THE SPECTRUM OF CONGENITAL MYOPATHIES IN ROMANIA – A PATHOLOGICAL RETROSPECTIVE STUDY

Abstract

Objectives. Congenital myopathies (CM) are a highly heterogeneous group of disorders with genetic cause, characterized by motor deficit and weakness usually manifesting in the neonatal period, with slowly progressive or non-progressive course and affecting both sexes. MC classification has undergone many changes over time, and in recent years molecular genetic studies have enabled identification of novel genes and mutations, thus increasing the diagnostic complexity. We wanted to study the incidence and morphological features of the CM cases diagnosed by muscle biopsy in the Pathology Department of Colentina University Hospital over a period of 10 years (09.2005- 09.2015). Materials and methods. We retrospectively reviewed all the muscle biopsies diagnosed with different types of CM. Muscle biopsies were performed and specifically processed using routine and special stains on cryosections, semithin and ultrathin sections for ultrastructural examination.
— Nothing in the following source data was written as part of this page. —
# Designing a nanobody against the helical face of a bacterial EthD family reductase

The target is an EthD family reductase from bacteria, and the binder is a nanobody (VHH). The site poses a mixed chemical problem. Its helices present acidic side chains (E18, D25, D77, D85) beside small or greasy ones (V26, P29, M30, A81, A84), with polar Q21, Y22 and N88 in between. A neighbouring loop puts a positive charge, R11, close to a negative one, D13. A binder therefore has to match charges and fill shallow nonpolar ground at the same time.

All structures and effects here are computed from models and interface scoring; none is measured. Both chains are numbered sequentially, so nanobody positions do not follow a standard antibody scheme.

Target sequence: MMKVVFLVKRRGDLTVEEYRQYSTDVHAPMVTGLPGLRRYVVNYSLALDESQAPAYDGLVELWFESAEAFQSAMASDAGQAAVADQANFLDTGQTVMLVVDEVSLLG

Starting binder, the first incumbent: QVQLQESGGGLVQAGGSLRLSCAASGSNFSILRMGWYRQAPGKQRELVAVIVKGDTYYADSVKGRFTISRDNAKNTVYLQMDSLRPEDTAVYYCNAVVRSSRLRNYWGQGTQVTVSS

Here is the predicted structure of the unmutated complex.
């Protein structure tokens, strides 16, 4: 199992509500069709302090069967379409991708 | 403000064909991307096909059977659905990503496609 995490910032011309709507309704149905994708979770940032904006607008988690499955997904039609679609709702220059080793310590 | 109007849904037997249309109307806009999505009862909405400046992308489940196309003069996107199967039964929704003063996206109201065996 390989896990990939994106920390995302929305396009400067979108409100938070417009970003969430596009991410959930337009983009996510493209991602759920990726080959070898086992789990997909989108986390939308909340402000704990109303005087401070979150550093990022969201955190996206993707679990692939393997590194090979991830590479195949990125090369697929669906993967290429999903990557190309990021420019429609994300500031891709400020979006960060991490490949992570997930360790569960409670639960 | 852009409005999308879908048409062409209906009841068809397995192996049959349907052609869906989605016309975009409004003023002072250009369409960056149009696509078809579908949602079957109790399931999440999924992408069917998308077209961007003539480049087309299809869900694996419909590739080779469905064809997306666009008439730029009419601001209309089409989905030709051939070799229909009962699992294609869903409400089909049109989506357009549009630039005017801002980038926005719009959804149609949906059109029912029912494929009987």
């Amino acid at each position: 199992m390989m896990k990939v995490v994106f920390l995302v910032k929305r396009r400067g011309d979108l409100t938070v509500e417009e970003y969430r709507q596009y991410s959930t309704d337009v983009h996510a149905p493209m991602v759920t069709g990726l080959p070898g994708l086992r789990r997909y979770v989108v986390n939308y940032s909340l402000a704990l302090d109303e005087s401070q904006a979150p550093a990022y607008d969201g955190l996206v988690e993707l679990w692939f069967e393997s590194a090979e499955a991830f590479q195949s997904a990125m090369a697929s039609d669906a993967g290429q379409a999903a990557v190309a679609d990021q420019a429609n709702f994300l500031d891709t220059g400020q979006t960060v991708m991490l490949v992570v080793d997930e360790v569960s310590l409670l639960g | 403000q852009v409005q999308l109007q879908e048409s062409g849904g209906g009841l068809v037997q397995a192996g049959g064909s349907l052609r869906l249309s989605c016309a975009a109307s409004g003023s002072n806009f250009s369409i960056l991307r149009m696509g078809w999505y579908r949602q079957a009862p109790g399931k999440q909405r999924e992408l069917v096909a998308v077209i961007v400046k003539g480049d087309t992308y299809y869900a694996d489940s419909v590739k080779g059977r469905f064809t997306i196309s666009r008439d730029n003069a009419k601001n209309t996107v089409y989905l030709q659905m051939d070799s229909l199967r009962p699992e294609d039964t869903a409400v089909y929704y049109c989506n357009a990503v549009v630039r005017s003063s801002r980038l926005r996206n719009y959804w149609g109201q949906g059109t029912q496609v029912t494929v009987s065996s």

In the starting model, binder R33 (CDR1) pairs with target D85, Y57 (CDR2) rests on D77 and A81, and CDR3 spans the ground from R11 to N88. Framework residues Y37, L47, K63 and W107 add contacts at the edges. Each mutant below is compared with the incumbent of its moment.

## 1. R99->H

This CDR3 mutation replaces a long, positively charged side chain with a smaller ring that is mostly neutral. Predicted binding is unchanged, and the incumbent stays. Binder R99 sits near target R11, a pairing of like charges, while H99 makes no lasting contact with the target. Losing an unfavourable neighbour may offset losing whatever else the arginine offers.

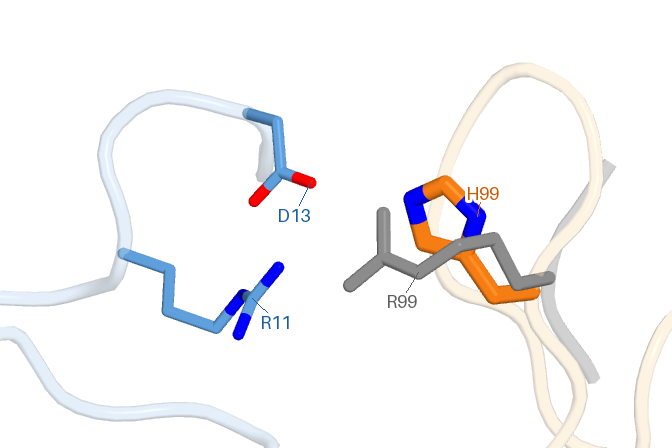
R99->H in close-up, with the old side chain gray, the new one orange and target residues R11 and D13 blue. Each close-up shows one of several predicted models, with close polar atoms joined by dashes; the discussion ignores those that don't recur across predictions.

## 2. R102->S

In all the cases we reassessed the clinical and laboratory data. Results. From a number of 1,530 peripheral nerve and muscle biopsies performed and analyzed in the 10 years period we diagnosed CM in 15 cases, representing 1.03% of the total. Of these, five were “central core myopathies”, five centronuclear/myotubular myopathies, one case of nemaline myopathy, one case of “reducing body myopathy” and three cases with congenital fiber type disproportion. Reassessment of morphological data in the clinical context allowed us to identify numerous overlaps between subtypes both in the clinical and pathological picture. Conclusions. The reduced number of MC identified in our country suggests that these diseases are probably underdiagnosed or diagnosed late, requiring a better understanding of the various clinical and pathological particularities. In the accurate diagnostic algorithm, muscle biopsy remains essential to establish the type of CM and thus to direct genetic tests.